つのまた糊は特有の臭いを有するが、ゼオライト粉末により、つのまた糊の臭いを効果的に抑制することができる。
さらに石灰を含む場合には、難燃性をより高めることができる。
アルミニウム粉末、銅粉および銀粉の1種または2種以上の組み合わせを含む場合には、高い抗菌性を有する。また、アルミニウム粉末、銅粉および銀粉は、ゼオライト粉末とホウ酸またはホウ酸塩とを全体に分散させやすく、難燃効果を高めることができる。
難燃化対象の例としては、木材、紙材、発泡樹脂、ゴム材などが挙げられる。木材は、床材や天井板、構造体、合板など用途を問わない。難燃剤組成物は、着色剤、防黴剤、防虫剤などの添加剤を含んでいてもよい。
【実施例0012】
〔実施例1〕
45℃の湯61質量部に、つのまた糊3質量部と、ホウ酸18質量部と、ゼオライト粉末18質量部とを添加し、電動ミキサーにより混合し、実施例1の難燃剤組成物を製造した。つのまた糊は、市販のつのまた糊(村樫石灰工業株式会社製)を用いた。ゼオライト粉末には、粒径50μm以下のものを用いた。
〔実施例2〕
45℃の湯60質量部に、つのまた糊3質量部と、ホウ酸18質量部と、銅粉末1質量部と、ゼオライト粉末18質量部とを添加し、電動ミキサーにより混合し、実施例2の難燃剤組成物を製造した。銅粉末以外の材料には、実施例1と同じものを用いた。
〔実施例3〕
45℃の湯57質量部に、つのまた糊3質量部と、ホウ酸18質量部と、銅粉末1質量部と、ゼオライト粉末18質量部と、石灰3質量部とを添加し、電動ミキサーにより混合し、実施例3の難燃剤組成物を製造した。銅粉末および石灰以外の材料には、実施例1と同じものを用いた。
【0013】
〔比較例1〕
以下の配合により、比較例1の難燃剤組成物を製造した。各材料には、実施例3と同じものを用いた。

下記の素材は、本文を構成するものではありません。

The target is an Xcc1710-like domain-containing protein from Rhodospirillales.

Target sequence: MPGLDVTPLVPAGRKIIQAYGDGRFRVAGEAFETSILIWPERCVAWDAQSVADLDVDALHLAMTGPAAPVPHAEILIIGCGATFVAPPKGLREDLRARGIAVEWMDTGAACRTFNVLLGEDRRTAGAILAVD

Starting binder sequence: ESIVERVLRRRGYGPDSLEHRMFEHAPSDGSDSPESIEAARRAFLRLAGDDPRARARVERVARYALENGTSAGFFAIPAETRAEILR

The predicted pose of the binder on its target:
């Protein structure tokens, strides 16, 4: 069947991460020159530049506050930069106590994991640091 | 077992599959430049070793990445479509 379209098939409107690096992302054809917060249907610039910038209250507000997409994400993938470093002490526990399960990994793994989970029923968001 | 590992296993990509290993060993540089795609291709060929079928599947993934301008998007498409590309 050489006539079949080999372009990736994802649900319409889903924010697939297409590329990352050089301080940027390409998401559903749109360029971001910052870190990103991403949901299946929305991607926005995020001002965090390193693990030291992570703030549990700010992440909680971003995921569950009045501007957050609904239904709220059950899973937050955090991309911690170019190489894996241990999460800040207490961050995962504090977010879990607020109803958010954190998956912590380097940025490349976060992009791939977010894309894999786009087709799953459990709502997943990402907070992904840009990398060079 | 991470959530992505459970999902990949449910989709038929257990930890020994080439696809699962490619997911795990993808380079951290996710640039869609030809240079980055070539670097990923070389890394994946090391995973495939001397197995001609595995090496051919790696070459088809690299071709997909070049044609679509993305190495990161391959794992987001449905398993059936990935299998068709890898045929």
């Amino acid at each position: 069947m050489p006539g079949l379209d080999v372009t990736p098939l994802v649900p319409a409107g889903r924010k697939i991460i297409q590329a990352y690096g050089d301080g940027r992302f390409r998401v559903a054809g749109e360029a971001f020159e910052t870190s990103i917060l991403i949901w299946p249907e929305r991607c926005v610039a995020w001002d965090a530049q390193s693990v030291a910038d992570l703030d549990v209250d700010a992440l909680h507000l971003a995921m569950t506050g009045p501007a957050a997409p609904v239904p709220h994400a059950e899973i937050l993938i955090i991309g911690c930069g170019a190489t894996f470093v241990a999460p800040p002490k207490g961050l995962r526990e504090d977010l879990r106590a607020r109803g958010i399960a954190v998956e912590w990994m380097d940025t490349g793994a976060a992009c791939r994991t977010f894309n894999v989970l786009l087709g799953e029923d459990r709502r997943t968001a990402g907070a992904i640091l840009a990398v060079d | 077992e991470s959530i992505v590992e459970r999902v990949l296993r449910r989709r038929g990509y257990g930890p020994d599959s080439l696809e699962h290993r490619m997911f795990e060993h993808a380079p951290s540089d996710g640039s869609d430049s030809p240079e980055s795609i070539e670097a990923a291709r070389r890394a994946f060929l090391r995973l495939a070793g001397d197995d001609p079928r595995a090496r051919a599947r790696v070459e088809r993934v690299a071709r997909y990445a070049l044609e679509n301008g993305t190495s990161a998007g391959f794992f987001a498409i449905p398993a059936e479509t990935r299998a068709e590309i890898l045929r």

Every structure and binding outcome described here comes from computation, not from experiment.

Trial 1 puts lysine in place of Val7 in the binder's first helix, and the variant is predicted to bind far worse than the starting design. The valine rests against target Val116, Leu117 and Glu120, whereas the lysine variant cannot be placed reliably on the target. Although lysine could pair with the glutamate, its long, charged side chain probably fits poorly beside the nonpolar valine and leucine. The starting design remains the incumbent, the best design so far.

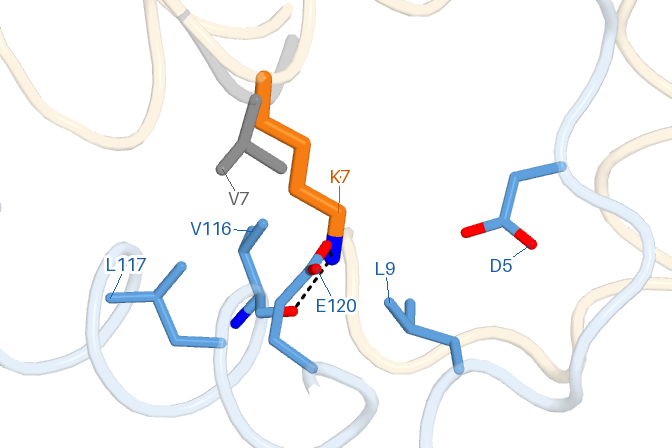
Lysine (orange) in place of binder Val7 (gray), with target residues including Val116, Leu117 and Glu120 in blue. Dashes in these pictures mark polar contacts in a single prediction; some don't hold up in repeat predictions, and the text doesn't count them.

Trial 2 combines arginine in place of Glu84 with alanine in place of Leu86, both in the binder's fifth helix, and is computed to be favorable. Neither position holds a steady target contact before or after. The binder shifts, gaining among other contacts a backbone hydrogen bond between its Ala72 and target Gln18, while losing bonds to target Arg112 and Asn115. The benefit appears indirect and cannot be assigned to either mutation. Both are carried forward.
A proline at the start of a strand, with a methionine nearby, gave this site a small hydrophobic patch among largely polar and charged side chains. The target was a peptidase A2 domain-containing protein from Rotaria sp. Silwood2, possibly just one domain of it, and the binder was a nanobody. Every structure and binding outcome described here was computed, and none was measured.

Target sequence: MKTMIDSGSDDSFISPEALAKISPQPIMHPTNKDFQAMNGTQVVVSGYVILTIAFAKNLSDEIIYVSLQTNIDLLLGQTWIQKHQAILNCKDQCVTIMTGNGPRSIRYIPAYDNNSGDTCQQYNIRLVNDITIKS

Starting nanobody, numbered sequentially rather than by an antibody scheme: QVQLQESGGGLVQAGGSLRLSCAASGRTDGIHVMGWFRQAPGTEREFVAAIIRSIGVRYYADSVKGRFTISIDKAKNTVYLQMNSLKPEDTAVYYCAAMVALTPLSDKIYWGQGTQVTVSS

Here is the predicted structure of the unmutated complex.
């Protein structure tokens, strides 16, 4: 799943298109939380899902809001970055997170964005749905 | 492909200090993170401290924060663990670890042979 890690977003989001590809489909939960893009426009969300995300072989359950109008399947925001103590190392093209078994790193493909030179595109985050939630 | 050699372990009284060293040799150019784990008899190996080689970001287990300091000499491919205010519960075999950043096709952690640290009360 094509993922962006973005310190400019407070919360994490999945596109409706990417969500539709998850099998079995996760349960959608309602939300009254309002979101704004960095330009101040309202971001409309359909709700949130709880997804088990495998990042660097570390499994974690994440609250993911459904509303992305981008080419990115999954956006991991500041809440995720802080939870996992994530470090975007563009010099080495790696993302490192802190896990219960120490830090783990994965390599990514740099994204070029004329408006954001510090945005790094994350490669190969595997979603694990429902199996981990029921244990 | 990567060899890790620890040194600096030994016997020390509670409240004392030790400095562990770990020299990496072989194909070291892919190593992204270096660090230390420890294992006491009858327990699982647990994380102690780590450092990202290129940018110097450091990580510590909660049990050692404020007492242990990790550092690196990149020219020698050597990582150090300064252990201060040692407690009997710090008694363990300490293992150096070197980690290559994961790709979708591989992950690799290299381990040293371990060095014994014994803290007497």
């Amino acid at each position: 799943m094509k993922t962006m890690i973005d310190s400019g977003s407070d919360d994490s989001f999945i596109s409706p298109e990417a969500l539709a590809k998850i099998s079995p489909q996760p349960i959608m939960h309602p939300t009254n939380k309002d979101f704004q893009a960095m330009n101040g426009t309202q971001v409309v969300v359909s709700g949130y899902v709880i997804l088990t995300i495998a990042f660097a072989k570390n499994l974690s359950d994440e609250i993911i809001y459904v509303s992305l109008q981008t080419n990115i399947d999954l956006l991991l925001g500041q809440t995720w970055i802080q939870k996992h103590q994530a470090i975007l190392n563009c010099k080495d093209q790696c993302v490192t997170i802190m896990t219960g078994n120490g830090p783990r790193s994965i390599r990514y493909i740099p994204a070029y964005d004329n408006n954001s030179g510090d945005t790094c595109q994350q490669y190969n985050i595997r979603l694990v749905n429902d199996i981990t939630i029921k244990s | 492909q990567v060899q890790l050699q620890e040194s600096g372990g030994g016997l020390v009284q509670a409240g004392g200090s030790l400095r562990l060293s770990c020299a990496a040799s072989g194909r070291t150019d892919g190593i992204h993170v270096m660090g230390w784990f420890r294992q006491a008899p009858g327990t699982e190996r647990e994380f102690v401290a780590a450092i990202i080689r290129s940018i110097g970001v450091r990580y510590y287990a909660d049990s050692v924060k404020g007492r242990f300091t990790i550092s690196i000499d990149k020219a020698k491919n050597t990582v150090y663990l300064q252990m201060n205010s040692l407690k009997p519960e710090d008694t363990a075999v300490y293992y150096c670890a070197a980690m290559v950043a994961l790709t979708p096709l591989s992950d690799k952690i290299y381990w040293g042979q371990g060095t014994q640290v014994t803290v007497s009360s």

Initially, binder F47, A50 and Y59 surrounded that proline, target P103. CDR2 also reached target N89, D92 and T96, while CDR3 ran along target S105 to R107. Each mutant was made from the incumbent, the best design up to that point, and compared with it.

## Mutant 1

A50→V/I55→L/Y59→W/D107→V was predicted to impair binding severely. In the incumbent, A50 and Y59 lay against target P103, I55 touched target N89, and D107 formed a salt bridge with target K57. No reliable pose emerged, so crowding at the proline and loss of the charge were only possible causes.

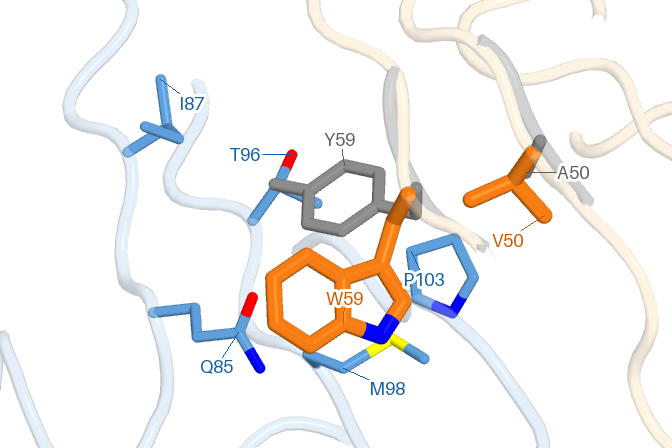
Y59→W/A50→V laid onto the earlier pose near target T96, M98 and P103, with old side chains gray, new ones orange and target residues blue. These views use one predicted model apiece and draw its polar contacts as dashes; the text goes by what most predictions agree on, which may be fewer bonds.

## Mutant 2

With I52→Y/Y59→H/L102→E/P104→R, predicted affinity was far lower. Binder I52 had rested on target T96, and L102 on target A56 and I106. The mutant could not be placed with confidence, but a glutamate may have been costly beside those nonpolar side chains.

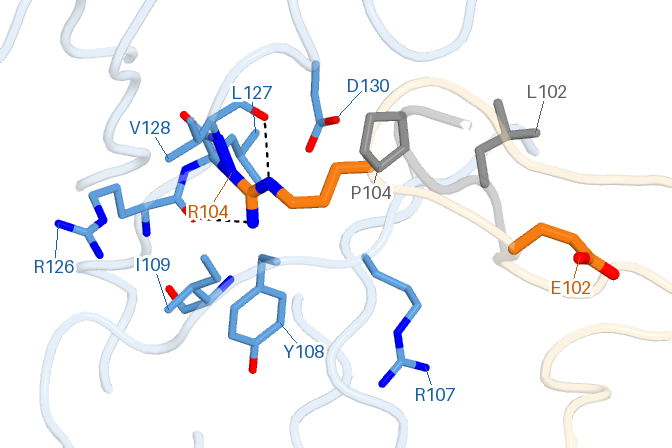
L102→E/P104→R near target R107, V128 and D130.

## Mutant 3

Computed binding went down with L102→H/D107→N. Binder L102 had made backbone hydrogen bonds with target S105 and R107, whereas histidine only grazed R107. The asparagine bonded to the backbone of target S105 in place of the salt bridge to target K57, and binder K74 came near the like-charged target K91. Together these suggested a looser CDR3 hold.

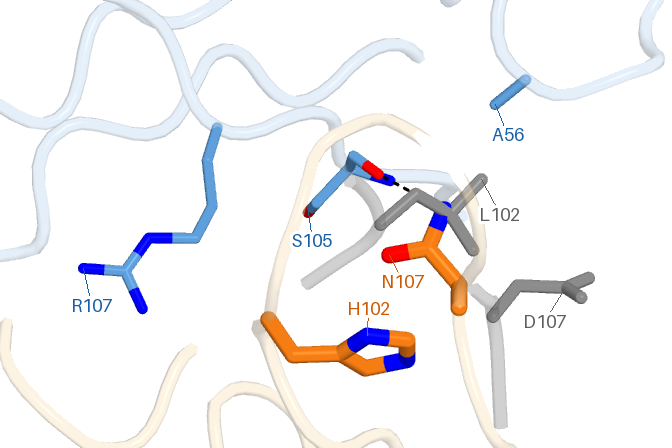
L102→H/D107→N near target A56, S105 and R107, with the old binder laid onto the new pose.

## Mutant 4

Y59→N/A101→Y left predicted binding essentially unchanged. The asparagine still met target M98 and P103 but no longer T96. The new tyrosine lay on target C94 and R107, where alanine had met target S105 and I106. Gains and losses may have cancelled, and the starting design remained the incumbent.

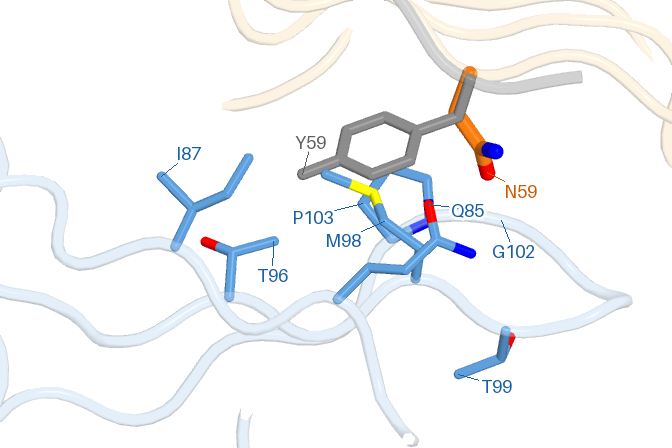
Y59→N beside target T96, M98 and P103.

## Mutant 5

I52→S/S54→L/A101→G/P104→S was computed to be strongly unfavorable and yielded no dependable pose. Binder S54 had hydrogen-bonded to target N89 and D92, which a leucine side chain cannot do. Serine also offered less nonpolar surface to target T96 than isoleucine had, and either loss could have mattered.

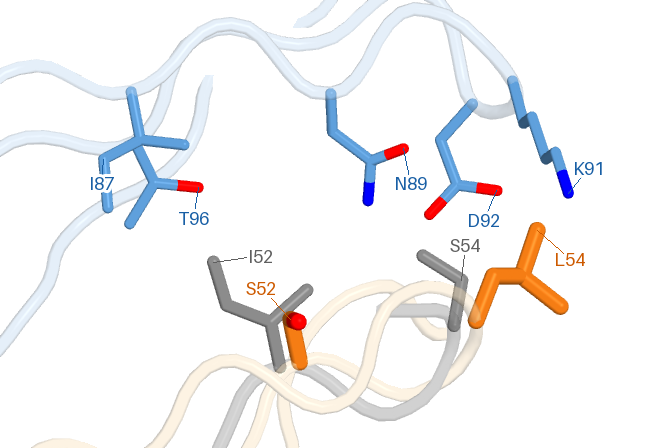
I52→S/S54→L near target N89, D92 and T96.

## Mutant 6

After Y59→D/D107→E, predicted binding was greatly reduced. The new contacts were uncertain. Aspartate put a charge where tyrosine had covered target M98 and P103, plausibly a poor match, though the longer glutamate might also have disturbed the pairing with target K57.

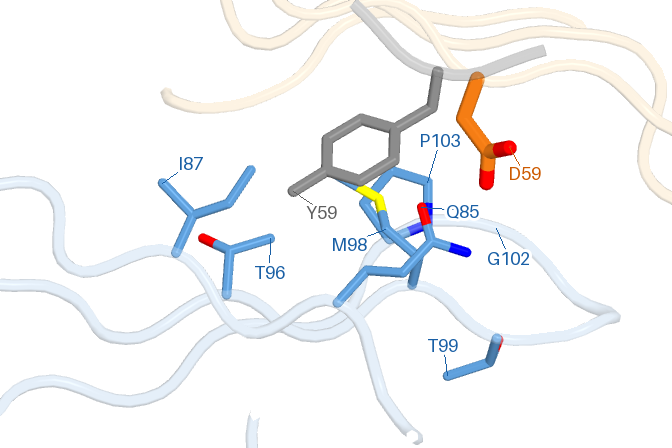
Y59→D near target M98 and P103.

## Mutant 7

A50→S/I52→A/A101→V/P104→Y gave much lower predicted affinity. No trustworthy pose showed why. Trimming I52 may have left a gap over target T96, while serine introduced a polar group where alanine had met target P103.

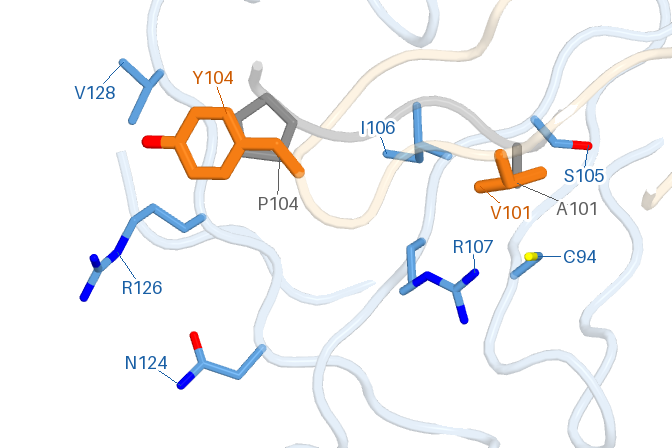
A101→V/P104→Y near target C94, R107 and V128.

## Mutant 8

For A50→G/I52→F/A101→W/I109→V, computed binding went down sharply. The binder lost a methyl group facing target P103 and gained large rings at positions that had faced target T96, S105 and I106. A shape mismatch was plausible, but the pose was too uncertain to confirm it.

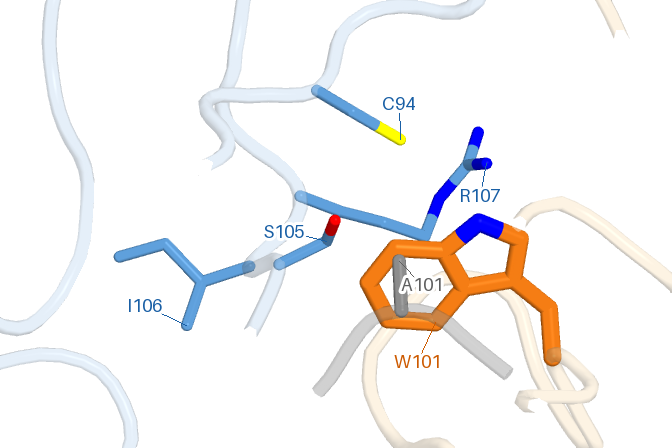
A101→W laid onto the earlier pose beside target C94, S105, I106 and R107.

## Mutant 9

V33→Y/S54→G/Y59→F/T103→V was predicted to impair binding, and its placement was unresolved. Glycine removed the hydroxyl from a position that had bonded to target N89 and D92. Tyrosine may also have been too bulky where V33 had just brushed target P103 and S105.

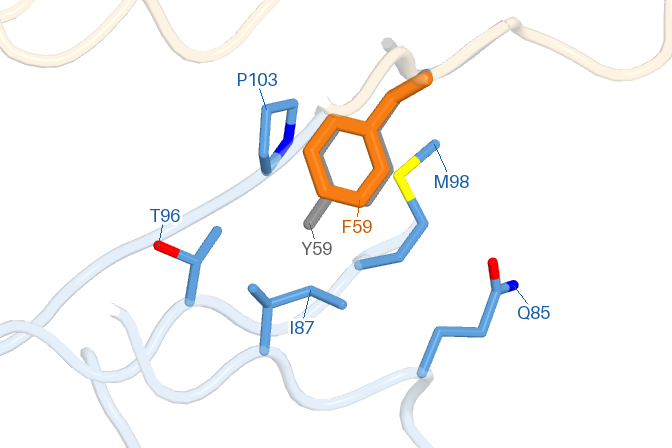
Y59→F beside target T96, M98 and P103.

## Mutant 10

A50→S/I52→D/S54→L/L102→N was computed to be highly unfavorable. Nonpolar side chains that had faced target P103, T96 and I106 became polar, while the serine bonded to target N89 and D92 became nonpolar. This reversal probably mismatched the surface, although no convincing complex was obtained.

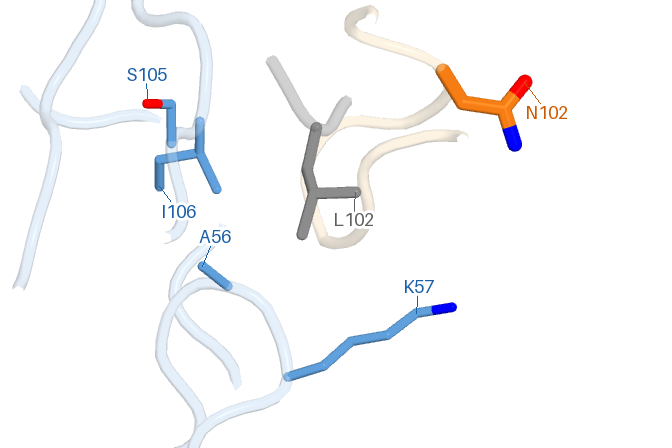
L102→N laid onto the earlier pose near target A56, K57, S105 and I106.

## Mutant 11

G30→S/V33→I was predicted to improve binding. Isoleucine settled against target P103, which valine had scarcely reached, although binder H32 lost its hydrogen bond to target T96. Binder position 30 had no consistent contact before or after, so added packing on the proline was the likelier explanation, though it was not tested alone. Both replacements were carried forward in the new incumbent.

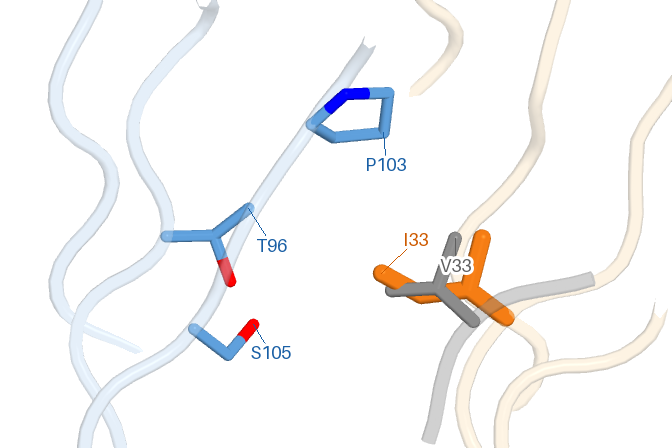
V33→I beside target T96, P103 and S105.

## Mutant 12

45℃の湯57質量部に、つのまた糊3質量部と、ホウ酸18質量部と、銅粉末1質量部と、石灰3質量部とを添加し、電動ミキサーにより混合し、比較例1の難燃剤組成物を製造した。
〔比較例2〕
以下の配合により、比較例2の難燃剤組成物を製造した。エマルション形接着剤を除く各材料には、実施例1と同じものを用いた。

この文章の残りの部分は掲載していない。